David Contosta, a professor of history at Philadelphia’s Chestnut Hill College and author of The Philadelphia Cricket Club, 1854-2004, America’s Oldest Country Club, told The Inquirer there are “no records” that explain why the Cricket Club, which was founded in 1854 by a group of University of Pennsylvania alumni who played the game as students and wanted to continue their competitions, use the Native American face or head as part of its logo.“Nobody knows—at least [nothing has] surfaced so far,” Contosta said.
One possible explanation, Contosta speculated, is that when cities like Philadelphia became crowded and smoky in the 19th century, people yearned for an earlier, more natural time, and Native Americans seemed emblematic of that.
Both the Cricket Club and the church were largely the creations of the same man, Philadelphia railroad executive and property developer Henry H. Houston, once the city’s largest land owner, The Inquirer reported.
Houston gave a low-cost, long-term lease to the then-homeless Cricket Club, offering permanent grounds in the city’s Chestnut Hill section in 1884. Five years later, Contosta told The Inquirer, he commissioned and paid for the construction of St. Martin’s Church.

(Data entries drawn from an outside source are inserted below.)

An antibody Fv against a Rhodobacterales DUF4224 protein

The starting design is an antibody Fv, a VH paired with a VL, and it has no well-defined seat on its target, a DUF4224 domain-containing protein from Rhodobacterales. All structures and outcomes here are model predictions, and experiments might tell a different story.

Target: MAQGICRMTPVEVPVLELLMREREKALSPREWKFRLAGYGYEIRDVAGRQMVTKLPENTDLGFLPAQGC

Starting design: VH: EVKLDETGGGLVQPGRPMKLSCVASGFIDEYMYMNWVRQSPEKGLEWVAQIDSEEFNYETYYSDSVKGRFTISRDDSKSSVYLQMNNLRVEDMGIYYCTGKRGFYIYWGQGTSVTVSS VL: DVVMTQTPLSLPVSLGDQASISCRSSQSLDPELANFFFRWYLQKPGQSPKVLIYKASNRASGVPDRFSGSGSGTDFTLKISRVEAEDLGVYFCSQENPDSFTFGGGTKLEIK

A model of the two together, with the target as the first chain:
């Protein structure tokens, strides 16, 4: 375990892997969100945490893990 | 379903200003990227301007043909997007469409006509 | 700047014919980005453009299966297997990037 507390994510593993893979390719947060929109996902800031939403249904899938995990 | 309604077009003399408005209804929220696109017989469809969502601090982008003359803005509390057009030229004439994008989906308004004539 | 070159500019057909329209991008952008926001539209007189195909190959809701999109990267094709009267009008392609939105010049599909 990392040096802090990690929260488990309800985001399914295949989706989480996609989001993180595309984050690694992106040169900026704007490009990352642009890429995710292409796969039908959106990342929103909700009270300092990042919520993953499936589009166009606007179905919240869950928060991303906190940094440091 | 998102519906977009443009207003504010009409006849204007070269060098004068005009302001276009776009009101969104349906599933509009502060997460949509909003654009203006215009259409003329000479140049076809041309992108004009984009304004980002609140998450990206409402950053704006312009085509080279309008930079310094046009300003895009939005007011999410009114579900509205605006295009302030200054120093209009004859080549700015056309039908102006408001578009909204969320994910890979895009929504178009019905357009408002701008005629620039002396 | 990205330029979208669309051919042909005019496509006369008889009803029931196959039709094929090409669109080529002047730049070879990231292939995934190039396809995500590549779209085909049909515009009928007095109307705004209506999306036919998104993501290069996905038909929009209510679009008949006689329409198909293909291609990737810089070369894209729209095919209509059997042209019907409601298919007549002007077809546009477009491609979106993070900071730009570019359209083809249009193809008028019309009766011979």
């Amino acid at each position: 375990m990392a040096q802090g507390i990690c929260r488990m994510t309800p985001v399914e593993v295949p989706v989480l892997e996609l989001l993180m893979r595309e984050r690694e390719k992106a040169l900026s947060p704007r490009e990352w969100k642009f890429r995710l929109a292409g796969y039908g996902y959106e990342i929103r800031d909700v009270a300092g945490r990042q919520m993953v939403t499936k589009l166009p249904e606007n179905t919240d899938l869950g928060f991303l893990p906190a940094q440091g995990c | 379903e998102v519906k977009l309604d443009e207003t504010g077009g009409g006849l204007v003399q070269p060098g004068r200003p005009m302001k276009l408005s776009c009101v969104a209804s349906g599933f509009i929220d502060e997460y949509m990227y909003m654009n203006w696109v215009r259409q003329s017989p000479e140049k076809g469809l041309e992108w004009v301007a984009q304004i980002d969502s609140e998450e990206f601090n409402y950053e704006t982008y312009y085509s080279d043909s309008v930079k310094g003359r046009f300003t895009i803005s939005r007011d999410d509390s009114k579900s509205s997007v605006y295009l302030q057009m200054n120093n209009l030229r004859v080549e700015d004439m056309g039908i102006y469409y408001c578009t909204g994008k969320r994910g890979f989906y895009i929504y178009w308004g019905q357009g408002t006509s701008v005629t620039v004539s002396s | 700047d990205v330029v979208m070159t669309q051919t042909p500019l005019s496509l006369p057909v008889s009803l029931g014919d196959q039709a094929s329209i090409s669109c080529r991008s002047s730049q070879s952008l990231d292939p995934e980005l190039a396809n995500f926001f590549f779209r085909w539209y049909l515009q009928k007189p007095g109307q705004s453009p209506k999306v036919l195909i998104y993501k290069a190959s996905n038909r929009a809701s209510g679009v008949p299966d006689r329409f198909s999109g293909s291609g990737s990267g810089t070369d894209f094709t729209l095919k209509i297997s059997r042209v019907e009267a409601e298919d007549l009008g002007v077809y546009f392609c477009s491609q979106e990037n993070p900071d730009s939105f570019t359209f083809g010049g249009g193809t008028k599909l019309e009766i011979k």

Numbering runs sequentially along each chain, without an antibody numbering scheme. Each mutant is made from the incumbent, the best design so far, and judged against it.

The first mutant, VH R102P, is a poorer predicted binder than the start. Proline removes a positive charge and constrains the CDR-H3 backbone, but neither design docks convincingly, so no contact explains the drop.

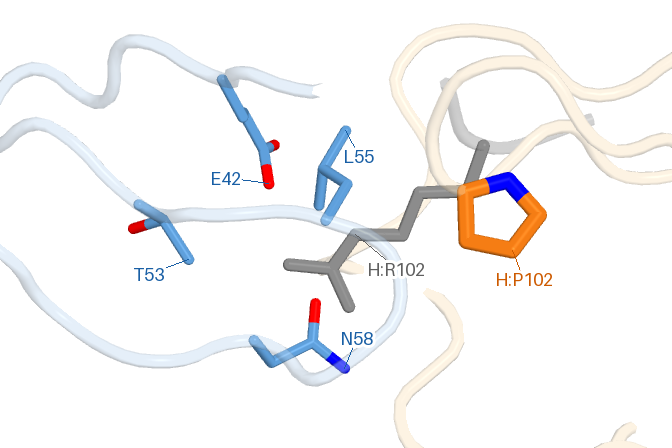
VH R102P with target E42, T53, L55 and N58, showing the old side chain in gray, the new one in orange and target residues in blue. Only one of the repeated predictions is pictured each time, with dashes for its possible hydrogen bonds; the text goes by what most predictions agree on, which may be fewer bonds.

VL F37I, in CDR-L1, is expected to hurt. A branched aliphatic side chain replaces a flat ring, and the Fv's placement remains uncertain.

Another possible explanation for the logo, Contosta said, might stem from how Houston’s daughter, Gertrude Woodward, held a particular fascination for Indians, and gave large amounts of money to Native missions in South Dakota, Contosta said. Among her prized possessions was an authentic birch-bark canoe.
She told people, “I must be part Indian.” She wasn’t.

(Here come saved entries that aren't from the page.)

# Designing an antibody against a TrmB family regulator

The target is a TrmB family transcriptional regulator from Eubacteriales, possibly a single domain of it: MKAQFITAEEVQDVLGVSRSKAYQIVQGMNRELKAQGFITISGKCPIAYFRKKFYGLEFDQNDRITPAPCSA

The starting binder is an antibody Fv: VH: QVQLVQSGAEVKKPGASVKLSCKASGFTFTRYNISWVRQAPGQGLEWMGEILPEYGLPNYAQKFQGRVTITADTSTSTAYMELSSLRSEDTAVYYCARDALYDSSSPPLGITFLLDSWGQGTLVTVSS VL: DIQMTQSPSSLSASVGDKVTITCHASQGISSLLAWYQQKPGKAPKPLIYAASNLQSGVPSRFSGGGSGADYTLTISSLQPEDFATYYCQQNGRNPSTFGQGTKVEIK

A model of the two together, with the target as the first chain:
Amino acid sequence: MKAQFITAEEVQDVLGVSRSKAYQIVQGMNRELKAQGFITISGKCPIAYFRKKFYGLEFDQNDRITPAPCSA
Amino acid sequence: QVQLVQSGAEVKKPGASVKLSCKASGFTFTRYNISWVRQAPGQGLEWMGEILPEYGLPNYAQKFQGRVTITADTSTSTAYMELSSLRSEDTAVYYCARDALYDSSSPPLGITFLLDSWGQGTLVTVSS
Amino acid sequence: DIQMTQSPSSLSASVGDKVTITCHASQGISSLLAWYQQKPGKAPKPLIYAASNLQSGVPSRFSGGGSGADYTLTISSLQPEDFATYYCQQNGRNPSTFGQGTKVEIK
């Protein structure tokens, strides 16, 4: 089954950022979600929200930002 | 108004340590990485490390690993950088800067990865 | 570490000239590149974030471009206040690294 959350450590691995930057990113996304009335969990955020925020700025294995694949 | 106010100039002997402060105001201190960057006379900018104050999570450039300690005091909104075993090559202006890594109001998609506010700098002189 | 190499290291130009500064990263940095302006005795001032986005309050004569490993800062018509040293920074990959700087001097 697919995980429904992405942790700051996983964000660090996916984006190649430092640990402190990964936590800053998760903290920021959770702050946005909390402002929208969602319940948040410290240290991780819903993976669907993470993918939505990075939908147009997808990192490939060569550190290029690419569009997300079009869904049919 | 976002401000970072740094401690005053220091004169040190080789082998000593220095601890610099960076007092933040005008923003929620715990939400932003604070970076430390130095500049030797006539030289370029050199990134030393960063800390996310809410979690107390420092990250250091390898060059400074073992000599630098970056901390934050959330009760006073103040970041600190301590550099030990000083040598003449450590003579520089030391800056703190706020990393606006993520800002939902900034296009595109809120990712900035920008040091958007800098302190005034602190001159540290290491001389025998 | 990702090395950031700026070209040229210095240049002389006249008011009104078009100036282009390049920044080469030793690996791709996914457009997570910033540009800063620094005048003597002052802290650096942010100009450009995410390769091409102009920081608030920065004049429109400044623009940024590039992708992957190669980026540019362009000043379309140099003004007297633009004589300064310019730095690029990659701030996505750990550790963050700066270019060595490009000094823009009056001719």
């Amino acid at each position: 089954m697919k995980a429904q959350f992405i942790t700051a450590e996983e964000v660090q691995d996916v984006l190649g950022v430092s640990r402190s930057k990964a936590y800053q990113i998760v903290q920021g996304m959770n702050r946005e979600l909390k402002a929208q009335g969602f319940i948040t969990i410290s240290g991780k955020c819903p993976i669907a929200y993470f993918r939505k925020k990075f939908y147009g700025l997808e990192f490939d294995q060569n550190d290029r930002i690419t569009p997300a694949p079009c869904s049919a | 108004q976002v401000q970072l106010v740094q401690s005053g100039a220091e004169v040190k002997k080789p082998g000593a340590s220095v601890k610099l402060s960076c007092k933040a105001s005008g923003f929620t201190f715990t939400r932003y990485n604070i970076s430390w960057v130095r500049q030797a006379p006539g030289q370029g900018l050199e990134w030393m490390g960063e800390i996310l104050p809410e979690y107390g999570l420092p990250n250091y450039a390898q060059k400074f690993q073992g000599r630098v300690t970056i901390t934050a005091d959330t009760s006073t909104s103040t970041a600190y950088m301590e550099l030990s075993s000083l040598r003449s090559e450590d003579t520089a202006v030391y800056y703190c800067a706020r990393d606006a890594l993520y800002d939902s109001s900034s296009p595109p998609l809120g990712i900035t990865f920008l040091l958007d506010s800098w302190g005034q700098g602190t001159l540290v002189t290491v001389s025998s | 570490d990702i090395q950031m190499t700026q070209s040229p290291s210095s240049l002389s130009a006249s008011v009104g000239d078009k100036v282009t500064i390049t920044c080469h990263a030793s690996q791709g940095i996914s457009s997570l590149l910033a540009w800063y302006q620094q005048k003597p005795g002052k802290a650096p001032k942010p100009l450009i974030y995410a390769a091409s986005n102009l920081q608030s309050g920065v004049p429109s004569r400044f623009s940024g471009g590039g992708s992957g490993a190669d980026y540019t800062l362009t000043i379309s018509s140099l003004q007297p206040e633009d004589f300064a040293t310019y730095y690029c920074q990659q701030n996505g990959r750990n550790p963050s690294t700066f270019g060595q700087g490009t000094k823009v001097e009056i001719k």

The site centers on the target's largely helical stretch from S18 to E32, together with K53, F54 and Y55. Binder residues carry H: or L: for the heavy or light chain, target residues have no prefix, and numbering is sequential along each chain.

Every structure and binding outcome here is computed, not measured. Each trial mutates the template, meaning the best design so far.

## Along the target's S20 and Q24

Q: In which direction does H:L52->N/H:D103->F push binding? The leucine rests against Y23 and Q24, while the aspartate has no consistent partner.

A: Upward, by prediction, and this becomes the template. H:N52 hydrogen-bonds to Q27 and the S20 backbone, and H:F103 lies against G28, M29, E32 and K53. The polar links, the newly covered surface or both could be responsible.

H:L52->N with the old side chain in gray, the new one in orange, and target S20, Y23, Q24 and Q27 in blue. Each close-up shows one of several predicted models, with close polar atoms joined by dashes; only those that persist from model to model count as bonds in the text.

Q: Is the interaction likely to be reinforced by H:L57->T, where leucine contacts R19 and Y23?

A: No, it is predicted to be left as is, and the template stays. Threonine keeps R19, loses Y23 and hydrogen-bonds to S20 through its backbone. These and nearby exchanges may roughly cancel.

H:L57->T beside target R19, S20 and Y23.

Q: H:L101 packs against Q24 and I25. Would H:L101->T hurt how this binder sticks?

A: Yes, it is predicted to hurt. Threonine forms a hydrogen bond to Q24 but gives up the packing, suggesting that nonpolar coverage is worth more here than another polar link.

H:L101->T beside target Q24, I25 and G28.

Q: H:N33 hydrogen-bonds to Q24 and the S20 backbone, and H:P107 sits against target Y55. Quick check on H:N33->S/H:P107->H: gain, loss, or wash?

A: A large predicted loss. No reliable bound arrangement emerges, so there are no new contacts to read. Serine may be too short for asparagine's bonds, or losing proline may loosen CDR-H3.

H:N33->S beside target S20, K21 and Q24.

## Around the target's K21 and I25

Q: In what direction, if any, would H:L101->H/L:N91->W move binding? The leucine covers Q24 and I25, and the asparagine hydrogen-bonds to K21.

But she persuaded her developer father to name the local streets after tribes, which is why the city’s Chestnut Hill section has routes called Seminole, Navajo, Pocono, and Shawnee.
The Inquirer’s report included a quote from one Cricket Club member who spoke on the condition of anonymity. “A lot of Cricket Club members feel the Black Lives Matter movement has awakened us all to the insensitivity of the logo,” the member said. “But then there’s a lot of people who feel tradition is important, and since the logo was originally meant as an homage, it can still be viewed that way.”
The club’s leadership, which had been resistant, now seems open to considering change, the member added.
The Inquirer also reported that a petition now circulating inside the club declares that more and more members find the logo “ethically and professionally problematic, for ourselves, as well as for our diverse staff, who are required to wear racist imagery. We want to be proud of a place that we love.”
Keeping the logo “serves as a regressive and inflammatory choice,” the petition stated. Given the speed of revisions among pro sports teams in places like Washington, D.C. (with the National Football League’s Redskins) and Cleveland (with Major League Baseball’s Indians), it added, it’s “just a matter of time before the [Cricket Club] comes under public pressure to make the same change.”
The club recently joined a community statement affirming belief in racial justice and equality, the petition noted, and retiring the logo now would offer a chance to educate members, their children and grandchildren on racism, symbols, history and change.